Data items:
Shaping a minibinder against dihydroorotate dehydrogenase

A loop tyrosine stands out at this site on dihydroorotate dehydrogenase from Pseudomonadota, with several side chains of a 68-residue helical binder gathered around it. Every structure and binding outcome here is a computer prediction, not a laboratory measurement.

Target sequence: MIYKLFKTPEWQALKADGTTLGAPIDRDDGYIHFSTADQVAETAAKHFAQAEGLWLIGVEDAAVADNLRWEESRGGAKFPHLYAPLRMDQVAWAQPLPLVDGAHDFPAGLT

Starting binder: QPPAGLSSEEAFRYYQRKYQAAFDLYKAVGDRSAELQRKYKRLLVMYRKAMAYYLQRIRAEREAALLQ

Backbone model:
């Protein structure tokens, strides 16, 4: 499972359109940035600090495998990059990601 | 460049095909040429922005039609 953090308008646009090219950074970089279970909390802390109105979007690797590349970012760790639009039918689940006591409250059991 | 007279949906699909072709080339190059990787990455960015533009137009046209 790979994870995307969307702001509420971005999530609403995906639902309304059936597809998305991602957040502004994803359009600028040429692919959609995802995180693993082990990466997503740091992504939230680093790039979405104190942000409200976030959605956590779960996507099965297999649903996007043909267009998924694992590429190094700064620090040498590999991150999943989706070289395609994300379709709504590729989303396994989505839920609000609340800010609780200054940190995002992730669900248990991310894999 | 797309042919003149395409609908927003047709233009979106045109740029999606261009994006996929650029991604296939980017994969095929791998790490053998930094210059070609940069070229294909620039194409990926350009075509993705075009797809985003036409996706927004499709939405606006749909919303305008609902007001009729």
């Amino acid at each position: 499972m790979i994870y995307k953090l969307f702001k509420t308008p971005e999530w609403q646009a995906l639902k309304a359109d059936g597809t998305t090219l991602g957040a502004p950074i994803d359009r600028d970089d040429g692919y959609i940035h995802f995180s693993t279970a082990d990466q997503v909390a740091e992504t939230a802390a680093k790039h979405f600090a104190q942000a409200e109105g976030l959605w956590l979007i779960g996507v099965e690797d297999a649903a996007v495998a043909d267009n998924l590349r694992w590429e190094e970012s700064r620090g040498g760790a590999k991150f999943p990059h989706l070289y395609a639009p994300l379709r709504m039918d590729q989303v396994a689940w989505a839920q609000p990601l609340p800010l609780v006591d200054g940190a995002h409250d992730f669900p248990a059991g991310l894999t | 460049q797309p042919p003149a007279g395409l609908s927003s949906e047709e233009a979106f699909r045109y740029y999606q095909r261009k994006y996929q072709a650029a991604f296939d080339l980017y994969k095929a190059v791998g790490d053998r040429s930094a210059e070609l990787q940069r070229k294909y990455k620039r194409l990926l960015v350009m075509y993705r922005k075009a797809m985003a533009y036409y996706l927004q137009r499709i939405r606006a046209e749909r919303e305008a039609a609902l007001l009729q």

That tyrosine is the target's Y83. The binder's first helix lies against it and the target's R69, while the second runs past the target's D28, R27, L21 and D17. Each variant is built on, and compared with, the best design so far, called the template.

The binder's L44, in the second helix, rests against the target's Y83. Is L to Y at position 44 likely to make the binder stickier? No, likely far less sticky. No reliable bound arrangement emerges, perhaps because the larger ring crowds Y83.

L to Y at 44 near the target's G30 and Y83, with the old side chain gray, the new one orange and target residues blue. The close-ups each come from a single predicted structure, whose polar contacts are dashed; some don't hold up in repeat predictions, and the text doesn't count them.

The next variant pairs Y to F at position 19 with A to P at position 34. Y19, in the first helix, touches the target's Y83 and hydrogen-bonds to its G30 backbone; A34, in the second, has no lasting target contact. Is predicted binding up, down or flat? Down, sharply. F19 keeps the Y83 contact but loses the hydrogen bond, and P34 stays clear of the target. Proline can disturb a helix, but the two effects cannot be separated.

## ABOUT THIS TASK
Which lines above include the word "dehydrogenase"? Show each one.

## ANSWER TO THIS EXERCISE
Shaping a minibinder against dihydroorotate dehydrogenase
A loop tyrosine stands out at this site on dihydroorotate dehydrogenase from Pseudomonadota, with several side chains of a 68-residue helical binder gathered around it. Every structure and binding outcome here is a computer prediction, not a laboratory measurement.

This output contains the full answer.